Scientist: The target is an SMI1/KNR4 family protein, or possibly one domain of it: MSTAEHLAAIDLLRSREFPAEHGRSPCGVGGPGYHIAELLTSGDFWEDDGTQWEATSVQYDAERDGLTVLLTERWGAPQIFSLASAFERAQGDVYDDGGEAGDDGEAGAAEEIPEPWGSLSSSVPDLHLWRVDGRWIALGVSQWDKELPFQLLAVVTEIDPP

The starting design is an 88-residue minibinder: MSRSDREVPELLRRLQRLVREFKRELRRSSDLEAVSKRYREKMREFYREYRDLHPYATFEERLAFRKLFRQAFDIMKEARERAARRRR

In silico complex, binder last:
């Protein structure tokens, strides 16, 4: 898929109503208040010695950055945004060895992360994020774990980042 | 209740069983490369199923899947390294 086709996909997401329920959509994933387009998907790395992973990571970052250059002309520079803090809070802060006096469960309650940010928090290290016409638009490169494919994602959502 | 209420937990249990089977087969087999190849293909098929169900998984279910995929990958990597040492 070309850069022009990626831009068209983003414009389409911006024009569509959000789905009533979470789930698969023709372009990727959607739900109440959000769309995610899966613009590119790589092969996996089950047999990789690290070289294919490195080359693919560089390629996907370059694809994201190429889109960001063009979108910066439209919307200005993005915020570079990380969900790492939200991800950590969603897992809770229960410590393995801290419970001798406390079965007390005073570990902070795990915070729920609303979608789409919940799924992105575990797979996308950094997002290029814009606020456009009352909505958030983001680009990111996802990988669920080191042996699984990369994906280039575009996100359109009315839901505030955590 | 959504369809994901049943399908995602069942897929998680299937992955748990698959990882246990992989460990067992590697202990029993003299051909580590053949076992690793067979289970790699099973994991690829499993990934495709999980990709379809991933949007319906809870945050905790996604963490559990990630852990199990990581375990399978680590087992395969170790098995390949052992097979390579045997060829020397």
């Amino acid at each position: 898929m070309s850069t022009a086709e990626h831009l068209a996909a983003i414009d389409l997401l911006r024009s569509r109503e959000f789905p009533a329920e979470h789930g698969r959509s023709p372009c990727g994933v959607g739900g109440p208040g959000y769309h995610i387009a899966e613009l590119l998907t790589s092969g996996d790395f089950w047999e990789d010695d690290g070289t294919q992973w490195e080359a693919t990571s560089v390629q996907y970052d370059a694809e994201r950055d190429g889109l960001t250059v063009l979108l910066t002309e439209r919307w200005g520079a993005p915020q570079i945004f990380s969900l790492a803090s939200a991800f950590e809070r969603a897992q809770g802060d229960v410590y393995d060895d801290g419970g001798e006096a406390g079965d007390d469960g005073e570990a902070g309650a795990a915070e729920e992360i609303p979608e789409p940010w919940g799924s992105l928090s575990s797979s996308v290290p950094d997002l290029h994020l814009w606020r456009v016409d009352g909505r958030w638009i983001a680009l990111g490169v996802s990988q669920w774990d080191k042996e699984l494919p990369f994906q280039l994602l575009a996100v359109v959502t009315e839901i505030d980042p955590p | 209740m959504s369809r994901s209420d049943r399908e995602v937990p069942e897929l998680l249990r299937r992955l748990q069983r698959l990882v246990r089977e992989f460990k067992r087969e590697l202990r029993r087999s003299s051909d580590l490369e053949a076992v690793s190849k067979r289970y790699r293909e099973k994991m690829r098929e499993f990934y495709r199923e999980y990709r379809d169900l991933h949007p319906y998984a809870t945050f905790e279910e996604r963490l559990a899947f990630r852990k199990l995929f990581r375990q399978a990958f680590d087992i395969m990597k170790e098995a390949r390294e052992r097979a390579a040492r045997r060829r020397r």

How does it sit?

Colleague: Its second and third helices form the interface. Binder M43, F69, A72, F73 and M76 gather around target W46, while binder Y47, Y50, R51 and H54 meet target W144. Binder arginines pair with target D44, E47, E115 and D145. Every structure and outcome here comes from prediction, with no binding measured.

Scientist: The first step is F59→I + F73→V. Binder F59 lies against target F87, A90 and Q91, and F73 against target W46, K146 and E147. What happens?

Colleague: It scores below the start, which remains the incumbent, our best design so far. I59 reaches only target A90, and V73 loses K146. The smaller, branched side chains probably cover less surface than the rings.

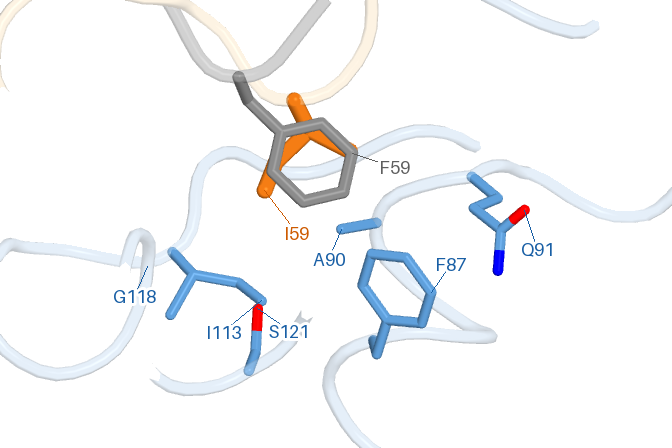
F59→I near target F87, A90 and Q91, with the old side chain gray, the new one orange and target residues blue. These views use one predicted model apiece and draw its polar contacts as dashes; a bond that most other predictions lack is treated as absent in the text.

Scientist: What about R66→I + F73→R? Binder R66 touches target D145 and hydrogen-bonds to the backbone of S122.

···

**Work to be completed**
Examine the entries and say how many of their lines hold the word "side". No other words should accompany the number.

**Solved problem**
2